The Invisibles 2 (or 3): Entropy in the U.K.

February 22nd, 2012 by |

I hit a slight snag in my Invisibles continued reading when I realized I went from the first volume to the third volume, only barely noticing.  It did seem strange that suddenly two characters were kidnapped and threatened by space beetles, but then again the entire thing started out with a sixties/seventies pastiche, that seemed to both come from and go to nowhere.  For those of you rolling your eyes, call it a lack of understanding in how Morrison works.  That’s fair.  But give me credit for my faith in the dude, continuing the story even though it seemed to jump.

That being said, I think that jumping ahead a book and then retracing my steps seems to be in the spirit of my decision to read them in the first place, so I’m going to go ahead and take a look at what I see.  For those who are struggling to place the book, it begins and ends with retro pulp teams whose stories brush against the main villain, revealed in this book to be a group of bug like aliens which are going to take over the Earth.  Agents of the aliens have kidnapped King Mob and Fanny, and are torturing King Mob who is talking about stories (the retro tales) as a way to cover up what he knows.

Since I’m no connoisseur of fictional torture and don’t have the stomach to become one, let me say that the torture scenes are creative and visceral, and turn my attention to the other parts of the book.

We get Boy’s back story, and how she seemed to be the middle ground between her angelic brother and her devilish brother – until it turns out we had the brothers switched around.  Artist Tommy Lee Edwards has a style that syncs up well with the bleak winter in New York that he’s depicting, and that’s the most visually arresting part of the book, even though other talented artists are given very flashy things to do.

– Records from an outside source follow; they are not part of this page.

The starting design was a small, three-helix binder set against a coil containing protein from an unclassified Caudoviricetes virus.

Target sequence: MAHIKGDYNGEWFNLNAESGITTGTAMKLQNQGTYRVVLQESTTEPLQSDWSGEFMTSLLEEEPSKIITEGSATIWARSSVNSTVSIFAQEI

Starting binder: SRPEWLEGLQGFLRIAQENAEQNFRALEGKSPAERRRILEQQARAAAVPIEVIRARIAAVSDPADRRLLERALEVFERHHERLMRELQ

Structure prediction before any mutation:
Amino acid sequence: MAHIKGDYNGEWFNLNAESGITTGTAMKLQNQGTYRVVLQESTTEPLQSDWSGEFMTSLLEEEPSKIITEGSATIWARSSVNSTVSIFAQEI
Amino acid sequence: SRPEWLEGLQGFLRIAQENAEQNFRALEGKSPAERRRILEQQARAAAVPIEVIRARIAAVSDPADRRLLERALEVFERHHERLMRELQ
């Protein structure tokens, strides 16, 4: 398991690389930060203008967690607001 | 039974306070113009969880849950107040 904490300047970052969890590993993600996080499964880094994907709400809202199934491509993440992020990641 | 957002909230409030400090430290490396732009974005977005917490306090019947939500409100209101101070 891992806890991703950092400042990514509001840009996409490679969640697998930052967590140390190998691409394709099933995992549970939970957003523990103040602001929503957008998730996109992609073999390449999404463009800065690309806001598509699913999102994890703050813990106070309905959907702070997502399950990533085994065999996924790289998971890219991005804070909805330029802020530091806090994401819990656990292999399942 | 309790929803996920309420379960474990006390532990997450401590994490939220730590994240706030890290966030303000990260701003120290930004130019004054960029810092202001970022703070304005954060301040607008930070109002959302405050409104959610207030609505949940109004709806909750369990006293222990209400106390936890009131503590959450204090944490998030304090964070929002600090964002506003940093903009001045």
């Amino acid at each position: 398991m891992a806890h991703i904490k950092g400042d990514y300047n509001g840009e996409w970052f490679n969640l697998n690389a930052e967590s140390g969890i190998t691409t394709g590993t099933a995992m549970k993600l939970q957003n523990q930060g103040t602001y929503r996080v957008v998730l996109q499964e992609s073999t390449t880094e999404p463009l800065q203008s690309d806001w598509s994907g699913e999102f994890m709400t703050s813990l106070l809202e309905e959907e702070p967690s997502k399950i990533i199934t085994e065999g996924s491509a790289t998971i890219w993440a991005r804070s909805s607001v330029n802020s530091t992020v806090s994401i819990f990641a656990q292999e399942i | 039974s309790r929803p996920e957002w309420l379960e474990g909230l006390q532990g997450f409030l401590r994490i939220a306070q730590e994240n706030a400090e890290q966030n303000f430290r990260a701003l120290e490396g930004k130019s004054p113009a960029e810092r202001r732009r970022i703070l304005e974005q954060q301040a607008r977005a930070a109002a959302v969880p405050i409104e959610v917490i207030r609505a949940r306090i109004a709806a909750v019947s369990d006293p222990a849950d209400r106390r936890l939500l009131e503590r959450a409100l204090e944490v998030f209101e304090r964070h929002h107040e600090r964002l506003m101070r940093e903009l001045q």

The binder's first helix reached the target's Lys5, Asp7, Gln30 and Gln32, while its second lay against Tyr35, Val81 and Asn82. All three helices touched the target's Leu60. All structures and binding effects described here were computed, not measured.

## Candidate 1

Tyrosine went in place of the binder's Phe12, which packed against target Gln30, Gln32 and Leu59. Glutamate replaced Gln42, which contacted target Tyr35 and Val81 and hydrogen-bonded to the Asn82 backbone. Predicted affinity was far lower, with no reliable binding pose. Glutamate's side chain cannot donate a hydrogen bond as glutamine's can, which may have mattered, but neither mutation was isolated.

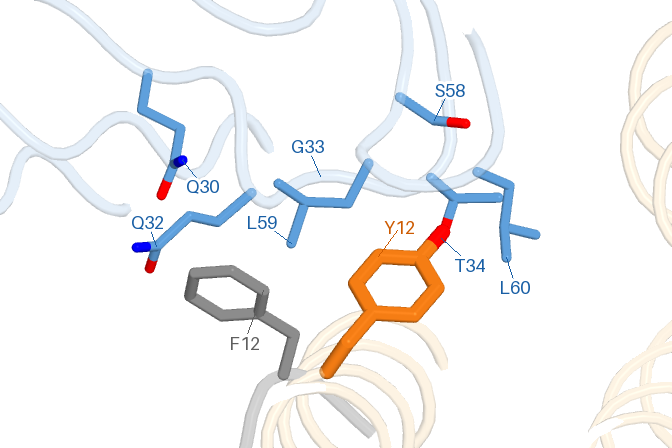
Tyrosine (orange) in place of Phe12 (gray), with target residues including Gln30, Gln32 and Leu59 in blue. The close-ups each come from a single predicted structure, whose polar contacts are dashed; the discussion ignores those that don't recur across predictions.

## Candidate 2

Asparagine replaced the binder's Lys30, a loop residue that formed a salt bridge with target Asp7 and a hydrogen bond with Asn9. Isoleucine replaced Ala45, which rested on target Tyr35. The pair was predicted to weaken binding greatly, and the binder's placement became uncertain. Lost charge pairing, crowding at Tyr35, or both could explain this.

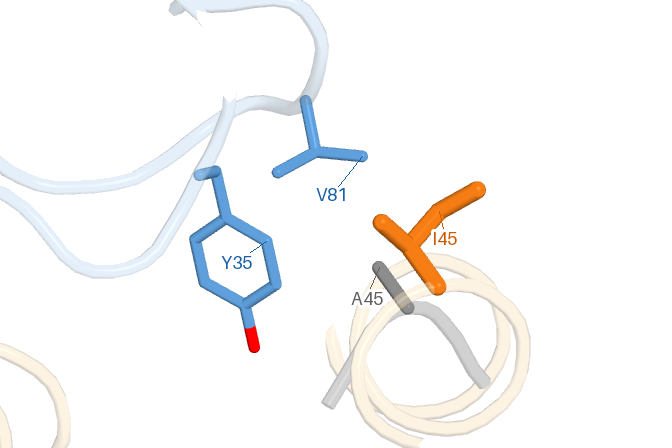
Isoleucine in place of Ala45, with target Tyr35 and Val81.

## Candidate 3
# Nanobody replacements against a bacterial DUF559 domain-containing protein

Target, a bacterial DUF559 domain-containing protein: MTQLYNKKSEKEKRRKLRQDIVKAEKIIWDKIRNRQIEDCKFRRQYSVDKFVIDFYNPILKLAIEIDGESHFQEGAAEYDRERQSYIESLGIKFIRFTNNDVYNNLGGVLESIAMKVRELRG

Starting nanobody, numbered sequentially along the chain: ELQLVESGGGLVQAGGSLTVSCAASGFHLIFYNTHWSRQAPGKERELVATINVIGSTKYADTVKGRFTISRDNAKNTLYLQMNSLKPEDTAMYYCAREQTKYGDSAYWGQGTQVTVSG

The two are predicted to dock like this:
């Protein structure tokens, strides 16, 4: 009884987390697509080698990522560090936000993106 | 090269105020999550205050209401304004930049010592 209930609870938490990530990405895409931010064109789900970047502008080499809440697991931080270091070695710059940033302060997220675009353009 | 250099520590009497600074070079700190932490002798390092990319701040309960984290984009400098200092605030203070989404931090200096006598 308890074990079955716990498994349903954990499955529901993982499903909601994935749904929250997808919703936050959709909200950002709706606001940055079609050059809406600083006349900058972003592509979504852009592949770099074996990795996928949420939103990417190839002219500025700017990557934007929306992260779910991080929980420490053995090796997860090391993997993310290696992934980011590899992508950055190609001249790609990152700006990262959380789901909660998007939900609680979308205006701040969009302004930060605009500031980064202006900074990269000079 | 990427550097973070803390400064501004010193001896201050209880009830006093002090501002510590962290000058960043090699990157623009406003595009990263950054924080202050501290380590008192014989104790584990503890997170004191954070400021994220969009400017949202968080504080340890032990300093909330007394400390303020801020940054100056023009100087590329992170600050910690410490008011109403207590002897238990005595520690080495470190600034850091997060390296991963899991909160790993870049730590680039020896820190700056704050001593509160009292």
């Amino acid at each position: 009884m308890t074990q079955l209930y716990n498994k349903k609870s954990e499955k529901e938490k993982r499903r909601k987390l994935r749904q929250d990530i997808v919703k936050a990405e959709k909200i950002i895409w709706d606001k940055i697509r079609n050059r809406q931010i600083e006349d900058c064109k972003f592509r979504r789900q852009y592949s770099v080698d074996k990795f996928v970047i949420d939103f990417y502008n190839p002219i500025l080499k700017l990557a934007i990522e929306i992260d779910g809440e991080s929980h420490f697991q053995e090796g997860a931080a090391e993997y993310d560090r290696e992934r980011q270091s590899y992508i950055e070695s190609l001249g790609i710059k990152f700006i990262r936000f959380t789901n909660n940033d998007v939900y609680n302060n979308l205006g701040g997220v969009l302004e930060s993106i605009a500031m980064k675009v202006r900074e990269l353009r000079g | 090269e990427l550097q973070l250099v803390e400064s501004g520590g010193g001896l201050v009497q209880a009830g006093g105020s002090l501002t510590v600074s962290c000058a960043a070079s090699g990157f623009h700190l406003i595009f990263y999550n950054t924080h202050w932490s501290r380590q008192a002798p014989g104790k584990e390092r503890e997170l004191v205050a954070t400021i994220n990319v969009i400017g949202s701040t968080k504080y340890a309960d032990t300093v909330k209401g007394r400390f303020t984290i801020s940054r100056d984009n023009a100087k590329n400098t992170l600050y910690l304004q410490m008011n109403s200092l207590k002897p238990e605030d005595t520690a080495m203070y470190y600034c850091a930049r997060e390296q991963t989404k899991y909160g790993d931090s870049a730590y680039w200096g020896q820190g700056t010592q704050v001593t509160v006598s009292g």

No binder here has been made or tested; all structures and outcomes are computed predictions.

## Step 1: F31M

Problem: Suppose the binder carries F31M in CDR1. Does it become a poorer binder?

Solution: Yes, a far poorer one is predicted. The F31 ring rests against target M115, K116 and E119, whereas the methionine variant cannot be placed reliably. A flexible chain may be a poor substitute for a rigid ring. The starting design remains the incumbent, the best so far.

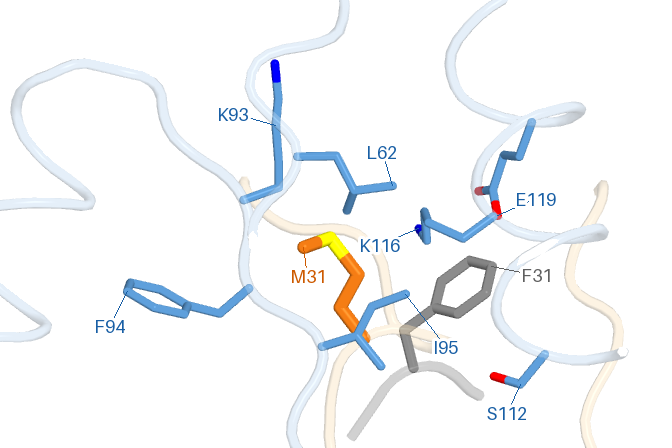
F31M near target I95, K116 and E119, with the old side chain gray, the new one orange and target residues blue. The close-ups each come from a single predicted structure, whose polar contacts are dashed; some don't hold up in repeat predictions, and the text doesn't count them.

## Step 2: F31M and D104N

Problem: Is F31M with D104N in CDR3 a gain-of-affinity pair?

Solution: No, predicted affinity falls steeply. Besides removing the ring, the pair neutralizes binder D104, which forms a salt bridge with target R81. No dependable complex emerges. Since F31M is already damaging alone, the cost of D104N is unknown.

But that’s a standard review of a comic book.  What about The Invisibles story?  Well, the story is still going, really, and that’s all you can say for it.  Although this volume can be summed up as a story – the rest of the Invisibles pull together to rescue the kidnapped Fanny and Mob, it doesn’t unfold in a way that actually lends itself to story telling, as opposed to telling about a bunch of things that happened in sequence.  The macro story, the one that’s being told over many volumes, feels good and relaxed.  Although it’s more pulled-together than the first volume, it still gives me the impression that story is what happens in between Grant Morrison saying what he wants to say.

Which is fine, since the things he wants to say are about adding shading and moderation to characters.  Moderation is not typically prized in comics, especially in a comic like this, but it’s a rare and wonderful thing, all the same.  Jack Frost (or Dane) begins to pull his character together instead of slaloming between endangered waif and bad seed.  King Mob is less of the unflappable, invincible icon he was in the first volume (I was about to say that being tortured will do that to you, but when does Batman look one bit more vulnerable when being tortured?  Never.  DC wouldn’t allow it.).  Boy, or Lucille, was one of the more even-keel characters from the start, so the backstory just adds a little depth to what otherwise might be a moderator.

The one place that the story falls is the same place that most stories fall – magic is magic.  When a hero has magic ability, it’s there whenever the situation is grave enough that it needs to be there.  That’s not necessarily bad.  You could say that about any facet of a story.  The cavalry will arrive when the author needs them to and if the author needs them to.  They’ll disarm the bomb if that’s how the story goes.  It’s just that magic needs a focal point, a switch that’s well established and yet not obvious to flip when the going gets tough.  When you use magic, you need to secure to an emotional solution instead of a practical one.  It didn’t feel like Dane, even with the famous vision of Jesus that he experiences in this volume, was up to doing battle with something that big, and then healing his dying friend.

Then again, if I wanted that emotional build-up to make sense, I should perhaps have read volume 2.  We’ll see if it all adds up when I do!